Inadéquate de maintes façons, Judy n’en aime pas moins ses enfants de tout son être. Or, pour pouvoir recouvrer leur garde, elle est contrainte d’accepter une série de concerts à Londres, le seul endroit où un promoteur est encore disposé à l’accueillir. Cruelle disgrâce après une série de comédies et de drames musicaux à succès comme Le chant du Missouri (Meet Me in St. Louis, où elle créa le classique Have Yourself a Merry Little Christmas) ou Une étoile est née (A Star Is Born, avec l’autre classique The Man That Got Away), déjà un premier « retour » professionnel pour elle.
C’est qu’Hollywood aime broyer ses vedettes. Qui plus est lorsque la vedette est femme et qu’elle a passé l’âge de jouer les ingénues.
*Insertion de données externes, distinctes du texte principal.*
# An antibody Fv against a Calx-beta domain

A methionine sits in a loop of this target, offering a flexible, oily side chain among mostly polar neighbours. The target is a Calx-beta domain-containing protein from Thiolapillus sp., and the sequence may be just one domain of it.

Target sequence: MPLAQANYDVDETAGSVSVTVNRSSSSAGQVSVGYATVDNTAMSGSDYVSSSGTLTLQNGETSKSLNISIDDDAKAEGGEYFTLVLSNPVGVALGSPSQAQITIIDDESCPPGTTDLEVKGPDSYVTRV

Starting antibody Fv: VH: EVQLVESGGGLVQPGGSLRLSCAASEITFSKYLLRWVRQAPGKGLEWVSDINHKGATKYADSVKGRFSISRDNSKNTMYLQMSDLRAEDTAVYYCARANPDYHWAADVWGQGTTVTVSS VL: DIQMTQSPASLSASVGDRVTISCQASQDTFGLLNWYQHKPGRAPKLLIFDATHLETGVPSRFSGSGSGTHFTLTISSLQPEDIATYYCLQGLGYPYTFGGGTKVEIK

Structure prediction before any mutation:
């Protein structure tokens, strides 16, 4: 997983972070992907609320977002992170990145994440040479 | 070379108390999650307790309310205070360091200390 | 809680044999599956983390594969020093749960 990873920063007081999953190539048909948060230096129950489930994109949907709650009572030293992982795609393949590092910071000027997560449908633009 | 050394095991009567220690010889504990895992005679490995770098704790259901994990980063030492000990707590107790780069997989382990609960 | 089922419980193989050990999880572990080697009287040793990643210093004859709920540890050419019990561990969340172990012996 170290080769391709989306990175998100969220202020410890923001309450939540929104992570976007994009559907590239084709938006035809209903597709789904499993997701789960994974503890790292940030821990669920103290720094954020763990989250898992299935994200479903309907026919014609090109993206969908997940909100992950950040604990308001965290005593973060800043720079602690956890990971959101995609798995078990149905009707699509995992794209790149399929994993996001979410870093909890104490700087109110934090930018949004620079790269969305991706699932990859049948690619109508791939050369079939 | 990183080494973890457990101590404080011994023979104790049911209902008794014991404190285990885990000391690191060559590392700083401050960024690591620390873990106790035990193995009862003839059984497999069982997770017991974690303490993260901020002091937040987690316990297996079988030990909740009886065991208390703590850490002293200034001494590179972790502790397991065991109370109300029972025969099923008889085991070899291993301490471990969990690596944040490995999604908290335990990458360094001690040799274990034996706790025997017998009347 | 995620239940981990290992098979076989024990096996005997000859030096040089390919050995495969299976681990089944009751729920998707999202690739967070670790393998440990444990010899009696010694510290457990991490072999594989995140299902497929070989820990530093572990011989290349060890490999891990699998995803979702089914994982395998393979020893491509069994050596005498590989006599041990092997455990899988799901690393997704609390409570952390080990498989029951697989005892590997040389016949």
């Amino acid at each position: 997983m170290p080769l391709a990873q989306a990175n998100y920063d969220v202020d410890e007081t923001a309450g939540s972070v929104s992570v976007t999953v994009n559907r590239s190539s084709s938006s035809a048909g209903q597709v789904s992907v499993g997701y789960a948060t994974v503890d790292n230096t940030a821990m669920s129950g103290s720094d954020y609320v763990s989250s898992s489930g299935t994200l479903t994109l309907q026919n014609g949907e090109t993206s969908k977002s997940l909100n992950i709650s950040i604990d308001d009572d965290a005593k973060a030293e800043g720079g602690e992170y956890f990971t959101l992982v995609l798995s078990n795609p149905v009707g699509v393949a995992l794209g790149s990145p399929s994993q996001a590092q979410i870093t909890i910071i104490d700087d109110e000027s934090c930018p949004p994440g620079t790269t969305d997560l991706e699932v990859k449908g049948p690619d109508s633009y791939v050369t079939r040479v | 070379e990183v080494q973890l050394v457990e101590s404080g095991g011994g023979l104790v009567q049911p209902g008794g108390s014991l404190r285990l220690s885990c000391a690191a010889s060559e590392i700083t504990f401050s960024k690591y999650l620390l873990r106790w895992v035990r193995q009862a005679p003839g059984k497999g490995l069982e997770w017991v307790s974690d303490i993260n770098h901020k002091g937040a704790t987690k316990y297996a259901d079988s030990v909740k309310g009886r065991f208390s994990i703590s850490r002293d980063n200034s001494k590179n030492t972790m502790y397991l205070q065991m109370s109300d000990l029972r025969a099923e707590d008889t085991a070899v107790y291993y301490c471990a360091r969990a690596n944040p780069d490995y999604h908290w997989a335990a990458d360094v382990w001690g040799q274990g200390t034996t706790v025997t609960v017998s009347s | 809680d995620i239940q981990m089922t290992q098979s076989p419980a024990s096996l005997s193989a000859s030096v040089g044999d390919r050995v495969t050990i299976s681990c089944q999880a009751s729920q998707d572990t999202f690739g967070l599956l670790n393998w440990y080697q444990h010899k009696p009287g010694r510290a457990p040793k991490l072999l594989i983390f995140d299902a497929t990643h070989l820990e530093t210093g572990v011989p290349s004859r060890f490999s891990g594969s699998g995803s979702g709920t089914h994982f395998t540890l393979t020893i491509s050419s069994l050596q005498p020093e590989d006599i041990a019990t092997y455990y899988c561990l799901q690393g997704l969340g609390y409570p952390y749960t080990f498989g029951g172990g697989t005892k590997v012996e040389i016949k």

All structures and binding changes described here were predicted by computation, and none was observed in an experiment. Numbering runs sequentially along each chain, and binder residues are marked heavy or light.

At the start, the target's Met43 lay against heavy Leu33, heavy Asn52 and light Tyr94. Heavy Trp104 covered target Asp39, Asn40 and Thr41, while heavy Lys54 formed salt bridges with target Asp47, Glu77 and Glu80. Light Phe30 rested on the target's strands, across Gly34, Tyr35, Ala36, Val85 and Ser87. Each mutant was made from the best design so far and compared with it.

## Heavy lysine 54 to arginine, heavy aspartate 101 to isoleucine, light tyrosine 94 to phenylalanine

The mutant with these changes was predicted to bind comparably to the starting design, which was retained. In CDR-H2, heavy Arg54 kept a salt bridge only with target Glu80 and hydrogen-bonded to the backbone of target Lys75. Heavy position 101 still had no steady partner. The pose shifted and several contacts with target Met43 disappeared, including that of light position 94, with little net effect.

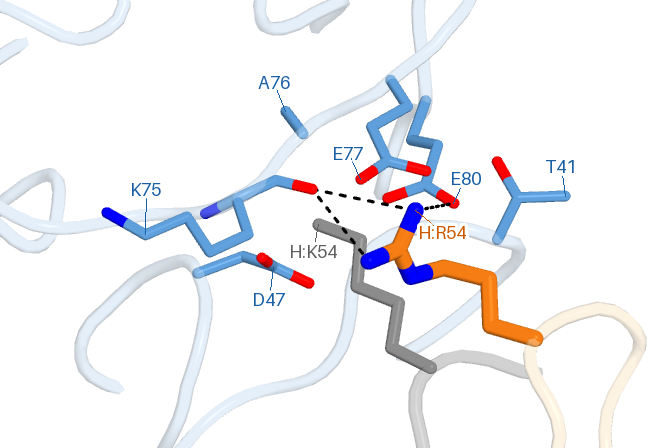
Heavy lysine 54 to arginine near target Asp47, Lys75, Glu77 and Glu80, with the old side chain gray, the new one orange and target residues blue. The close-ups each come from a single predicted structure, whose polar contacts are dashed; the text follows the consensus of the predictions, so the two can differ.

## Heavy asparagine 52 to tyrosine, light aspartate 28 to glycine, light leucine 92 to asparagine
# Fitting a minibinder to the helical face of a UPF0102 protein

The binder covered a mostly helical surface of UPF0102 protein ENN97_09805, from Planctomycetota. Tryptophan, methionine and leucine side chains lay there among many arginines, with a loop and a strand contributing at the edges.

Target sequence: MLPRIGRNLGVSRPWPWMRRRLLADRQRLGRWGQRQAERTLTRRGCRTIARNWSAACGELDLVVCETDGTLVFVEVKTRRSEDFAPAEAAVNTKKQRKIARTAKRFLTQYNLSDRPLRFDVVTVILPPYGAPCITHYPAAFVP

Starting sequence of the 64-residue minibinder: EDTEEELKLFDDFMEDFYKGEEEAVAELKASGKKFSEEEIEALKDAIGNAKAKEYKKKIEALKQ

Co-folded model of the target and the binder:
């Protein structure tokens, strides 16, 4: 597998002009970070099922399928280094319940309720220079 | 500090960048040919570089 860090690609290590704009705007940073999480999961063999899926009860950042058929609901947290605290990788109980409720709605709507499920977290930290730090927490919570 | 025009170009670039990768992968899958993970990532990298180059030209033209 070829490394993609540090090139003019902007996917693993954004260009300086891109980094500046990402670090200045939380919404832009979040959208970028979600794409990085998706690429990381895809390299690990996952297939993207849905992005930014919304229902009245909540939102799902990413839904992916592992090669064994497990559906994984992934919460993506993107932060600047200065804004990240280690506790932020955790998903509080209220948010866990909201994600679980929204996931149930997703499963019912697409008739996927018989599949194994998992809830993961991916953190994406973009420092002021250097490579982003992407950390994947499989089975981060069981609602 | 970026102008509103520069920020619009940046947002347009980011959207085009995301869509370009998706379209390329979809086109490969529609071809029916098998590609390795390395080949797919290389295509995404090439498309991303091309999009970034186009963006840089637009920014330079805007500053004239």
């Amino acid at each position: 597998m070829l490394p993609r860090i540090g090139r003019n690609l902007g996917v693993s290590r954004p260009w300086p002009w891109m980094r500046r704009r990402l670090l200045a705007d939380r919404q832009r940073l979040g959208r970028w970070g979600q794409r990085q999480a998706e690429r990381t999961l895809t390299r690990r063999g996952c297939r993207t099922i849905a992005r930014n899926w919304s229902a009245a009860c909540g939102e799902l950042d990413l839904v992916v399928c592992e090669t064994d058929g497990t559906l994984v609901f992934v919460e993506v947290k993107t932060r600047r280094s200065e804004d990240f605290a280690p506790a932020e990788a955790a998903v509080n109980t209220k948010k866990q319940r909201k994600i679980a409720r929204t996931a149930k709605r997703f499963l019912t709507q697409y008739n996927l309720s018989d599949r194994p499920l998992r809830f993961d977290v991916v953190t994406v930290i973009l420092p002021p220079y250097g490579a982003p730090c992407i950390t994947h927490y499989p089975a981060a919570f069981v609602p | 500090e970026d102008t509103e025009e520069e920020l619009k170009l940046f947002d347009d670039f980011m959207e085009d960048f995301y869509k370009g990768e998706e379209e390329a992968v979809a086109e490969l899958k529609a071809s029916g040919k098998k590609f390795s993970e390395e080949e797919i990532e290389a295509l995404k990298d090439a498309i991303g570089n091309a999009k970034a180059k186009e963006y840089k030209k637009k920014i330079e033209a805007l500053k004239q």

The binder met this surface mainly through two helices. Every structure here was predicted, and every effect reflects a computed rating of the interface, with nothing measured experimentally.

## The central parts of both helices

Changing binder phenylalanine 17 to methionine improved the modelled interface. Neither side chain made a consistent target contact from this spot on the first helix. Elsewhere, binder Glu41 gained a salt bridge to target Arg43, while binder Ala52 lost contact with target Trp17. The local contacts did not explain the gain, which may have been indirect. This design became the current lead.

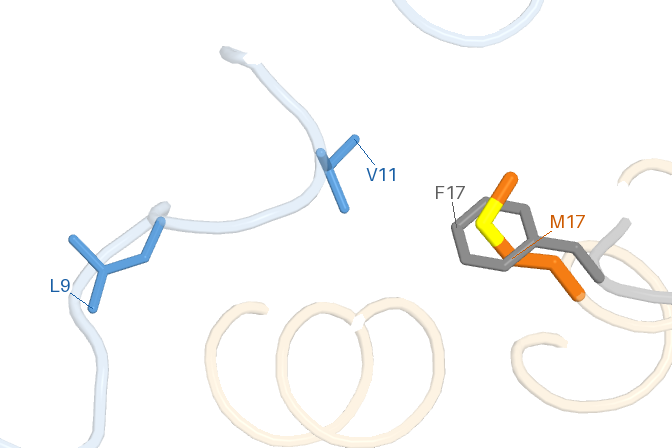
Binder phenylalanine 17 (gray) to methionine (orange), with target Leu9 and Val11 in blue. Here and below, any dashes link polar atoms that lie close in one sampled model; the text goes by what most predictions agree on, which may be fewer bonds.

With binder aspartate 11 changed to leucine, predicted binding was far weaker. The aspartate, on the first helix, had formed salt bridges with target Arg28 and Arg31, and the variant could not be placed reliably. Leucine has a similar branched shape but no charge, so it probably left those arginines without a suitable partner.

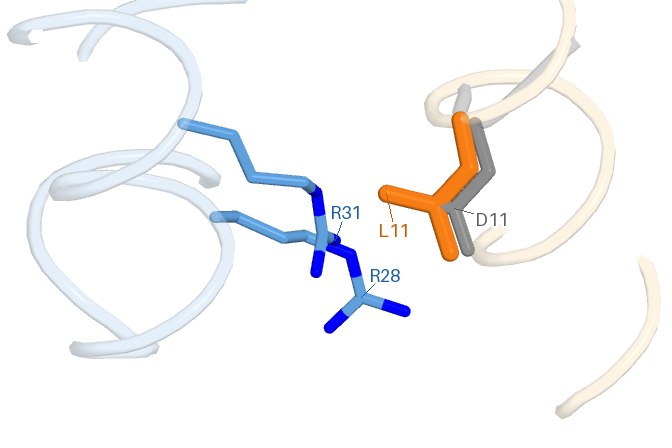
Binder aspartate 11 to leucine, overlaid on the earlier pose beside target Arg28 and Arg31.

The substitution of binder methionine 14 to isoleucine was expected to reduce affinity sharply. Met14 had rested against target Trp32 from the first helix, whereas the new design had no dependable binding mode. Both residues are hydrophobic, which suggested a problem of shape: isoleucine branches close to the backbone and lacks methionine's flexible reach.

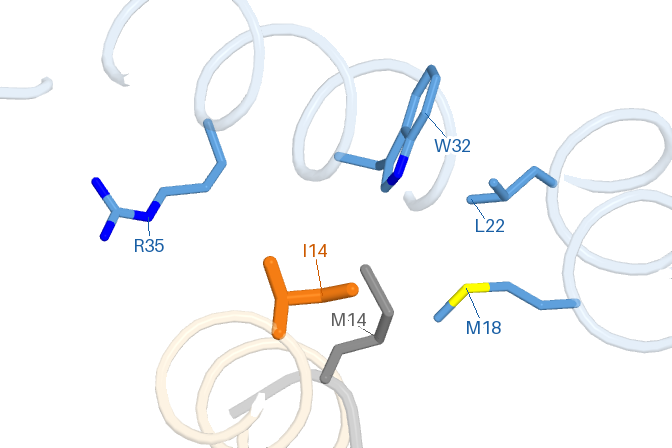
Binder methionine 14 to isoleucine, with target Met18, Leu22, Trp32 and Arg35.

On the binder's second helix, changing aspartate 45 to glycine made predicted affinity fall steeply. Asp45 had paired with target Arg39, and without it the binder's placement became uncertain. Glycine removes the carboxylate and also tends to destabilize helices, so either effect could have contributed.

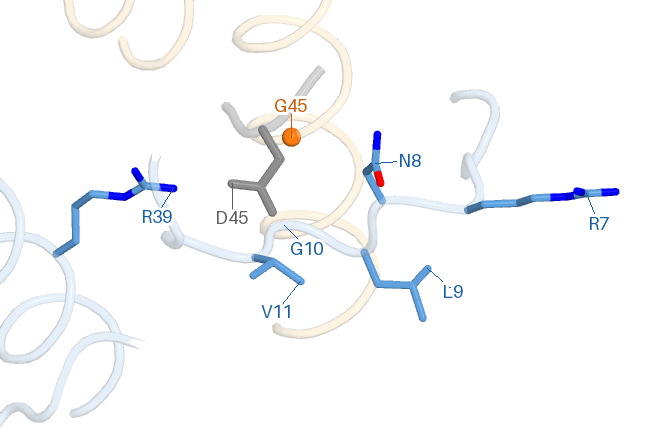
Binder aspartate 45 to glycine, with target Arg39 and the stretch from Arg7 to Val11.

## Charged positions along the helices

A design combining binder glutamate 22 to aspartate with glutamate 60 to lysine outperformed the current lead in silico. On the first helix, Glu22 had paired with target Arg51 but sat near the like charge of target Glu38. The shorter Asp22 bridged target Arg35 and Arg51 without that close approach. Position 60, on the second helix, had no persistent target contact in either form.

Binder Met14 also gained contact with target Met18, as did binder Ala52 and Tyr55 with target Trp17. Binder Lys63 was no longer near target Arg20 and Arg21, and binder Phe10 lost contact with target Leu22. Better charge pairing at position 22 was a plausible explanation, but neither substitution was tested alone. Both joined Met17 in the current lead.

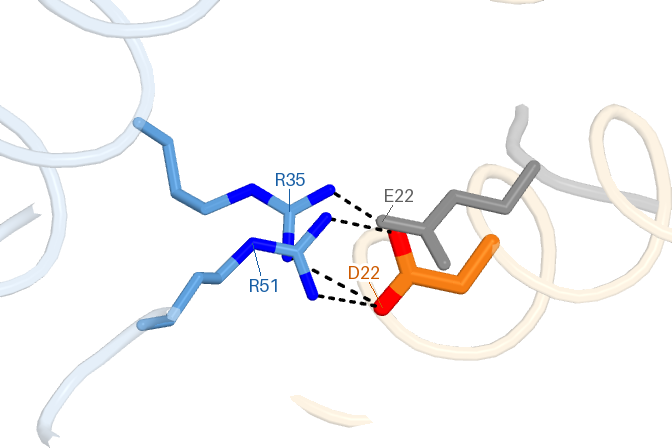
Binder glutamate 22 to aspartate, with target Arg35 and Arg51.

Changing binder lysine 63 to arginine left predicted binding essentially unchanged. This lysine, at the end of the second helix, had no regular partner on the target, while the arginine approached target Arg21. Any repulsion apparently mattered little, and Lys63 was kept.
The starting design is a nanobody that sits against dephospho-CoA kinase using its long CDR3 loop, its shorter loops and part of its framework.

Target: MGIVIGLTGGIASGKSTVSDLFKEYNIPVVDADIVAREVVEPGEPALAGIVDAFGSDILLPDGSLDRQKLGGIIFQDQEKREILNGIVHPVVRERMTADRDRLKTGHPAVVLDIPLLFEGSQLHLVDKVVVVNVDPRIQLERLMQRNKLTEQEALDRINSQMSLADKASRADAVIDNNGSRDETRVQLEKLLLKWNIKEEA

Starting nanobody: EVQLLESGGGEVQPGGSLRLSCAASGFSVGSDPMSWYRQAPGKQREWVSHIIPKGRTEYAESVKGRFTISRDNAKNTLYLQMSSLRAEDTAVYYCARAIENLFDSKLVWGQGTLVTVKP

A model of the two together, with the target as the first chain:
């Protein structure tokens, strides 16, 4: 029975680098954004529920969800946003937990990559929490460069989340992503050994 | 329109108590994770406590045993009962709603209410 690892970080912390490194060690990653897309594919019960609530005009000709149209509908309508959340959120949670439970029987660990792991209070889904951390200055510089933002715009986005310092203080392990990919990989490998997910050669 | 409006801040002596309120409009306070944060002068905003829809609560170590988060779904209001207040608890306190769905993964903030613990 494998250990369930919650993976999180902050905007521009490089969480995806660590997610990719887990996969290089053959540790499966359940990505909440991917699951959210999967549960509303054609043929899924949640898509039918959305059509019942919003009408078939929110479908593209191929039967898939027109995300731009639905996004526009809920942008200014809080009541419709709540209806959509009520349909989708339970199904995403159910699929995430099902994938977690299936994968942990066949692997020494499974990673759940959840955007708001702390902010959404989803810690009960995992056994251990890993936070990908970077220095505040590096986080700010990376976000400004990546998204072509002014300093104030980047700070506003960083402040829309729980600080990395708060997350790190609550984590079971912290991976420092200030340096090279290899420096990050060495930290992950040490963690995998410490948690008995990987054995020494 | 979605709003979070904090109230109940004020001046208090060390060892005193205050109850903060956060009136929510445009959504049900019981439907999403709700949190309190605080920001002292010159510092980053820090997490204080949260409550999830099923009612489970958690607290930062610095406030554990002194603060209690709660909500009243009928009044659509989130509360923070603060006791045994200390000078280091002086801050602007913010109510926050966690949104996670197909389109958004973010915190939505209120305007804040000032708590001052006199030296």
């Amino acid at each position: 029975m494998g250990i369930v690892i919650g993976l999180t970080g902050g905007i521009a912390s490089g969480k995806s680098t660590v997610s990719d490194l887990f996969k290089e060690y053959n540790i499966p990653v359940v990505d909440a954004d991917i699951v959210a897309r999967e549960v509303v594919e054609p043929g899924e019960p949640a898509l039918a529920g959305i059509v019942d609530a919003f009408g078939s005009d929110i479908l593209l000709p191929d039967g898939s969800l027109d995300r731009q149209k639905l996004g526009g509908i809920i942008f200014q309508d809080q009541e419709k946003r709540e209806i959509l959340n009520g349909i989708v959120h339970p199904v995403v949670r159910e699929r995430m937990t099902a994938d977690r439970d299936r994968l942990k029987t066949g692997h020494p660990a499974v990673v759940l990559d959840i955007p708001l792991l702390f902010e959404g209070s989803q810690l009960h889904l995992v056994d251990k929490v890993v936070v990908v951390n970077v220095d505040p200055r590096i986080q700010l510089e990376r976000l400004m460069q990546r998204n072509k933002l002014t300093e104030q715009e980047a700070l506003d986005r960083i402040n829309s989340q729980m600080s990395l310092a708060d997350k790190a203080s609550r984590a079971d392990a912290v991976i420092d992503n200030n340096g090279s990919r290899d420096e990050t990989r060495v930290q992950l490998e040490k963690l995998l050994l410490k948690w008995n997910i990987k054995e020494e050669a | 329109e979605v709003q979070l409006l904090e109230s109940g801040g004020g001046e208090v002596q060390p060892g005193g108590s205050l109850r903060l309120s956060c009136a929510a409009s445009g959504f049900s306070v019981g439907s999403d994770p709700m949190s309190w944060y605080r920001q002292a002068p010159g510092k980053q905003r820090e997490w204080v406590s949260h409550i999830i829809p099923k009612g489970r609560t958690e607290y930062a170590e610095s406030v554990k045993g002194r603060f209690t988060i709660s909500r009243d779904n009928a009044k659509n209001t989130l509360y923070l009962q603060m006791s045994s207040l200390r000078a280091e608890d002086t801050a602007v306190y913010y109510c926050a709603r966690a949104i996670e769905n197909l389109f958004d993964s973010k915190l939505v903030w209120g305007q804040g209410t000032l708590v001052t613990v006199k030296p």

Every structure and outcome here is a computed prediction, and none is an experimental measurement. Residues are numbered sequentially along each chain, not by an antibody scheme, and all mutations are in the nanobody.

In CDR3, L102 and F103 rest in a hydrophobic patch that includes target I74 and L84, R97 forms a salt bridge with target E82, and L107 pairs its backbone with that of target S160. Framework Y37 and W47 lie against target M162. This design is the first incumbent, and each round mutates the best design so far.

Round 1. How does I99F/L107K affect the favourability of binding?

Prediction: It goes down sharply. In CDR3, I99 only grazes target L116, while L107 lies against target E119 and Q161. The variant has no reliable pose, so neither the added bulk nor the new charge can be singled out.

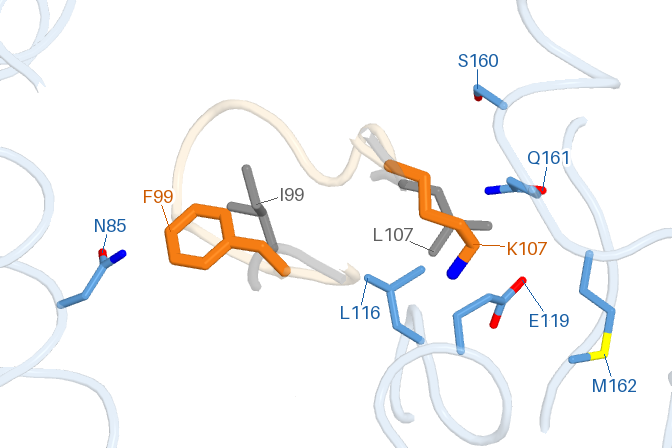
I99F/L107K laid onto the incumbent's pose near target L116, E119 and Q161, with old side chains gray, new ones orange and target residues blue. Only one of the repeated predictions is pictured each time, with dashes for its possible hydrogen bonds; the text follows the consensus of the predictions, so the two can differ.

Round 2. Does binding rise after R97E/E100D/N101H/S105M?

Tiré de la pièce End of the Rainbow, en référence à la chanson phare Over the Rainbow composée pour Le magicien d’Oz (The Wizard of Oz), Judy aurait pu se résumer à un énième portrait de déchéance glamour dont le showbiz a le secret. À vrai dire, le film, dont la trame reste prévisible, est parfois cela. Ainsi, après une première réussie, les tendances autodestructrices de la star déchue la rattrapent. Dès lors, à chaque soir son suspense : pourra-t-elle chanter, voire se tenir debout ? Mais le film va au-delà de la formule, notamment avec ces flash-back déjà évoqués qui, loin d’être accessoires, remettent en perspective les déboires du moment en leur donnant une genèse. On pense par exemple aux pilules coupe-faim (des dérivés d’amphétamines) que le studio forçait Judy Garland à consommer, à l’instar de somnifères, les premières provoquant de l’insomnie atténuée par les secondes. L’expression « body-shaming » n’existait pas alors, mais c’est bien ce qu’on infligea à l’adolescente de 16 ans. Ça laisse des traces. Et ça use prématurément. Ces blessures psychiques et physiques, Renée Zellweger les porte dans son regard, dans sa posture, dans sa voix. Et quelle voix ! Car elle interprète elle-même toutes les chansons du film. On a beau l’avoir entendue chanter dans Chicago, ici, c’est autre chose. On est scié par la charge émotionnelle qu’elle déploie, ses cordes vocales on ne peut plus à la hauteur d’un point de vue purement technique. Pour le compte, c’est là un « retour » pour elle également. Venu du théâtre, Rupert Goold signe en effet une première réalisation dont le confinement trahit davantage un petit budget jamais transcendé, faute d’une réelle vision, qu’un parti pris intimiste. Direction photo sobre, pas de caricature nostalgique à la direction artistique… Bref, c’est adéquat, mais guère mémorable. En somme, on parle d’un bon petit film bénéficiant d’une grande performance. Ce que livre Renée Zellweger, incandescente en étoile qui achève de se consumer.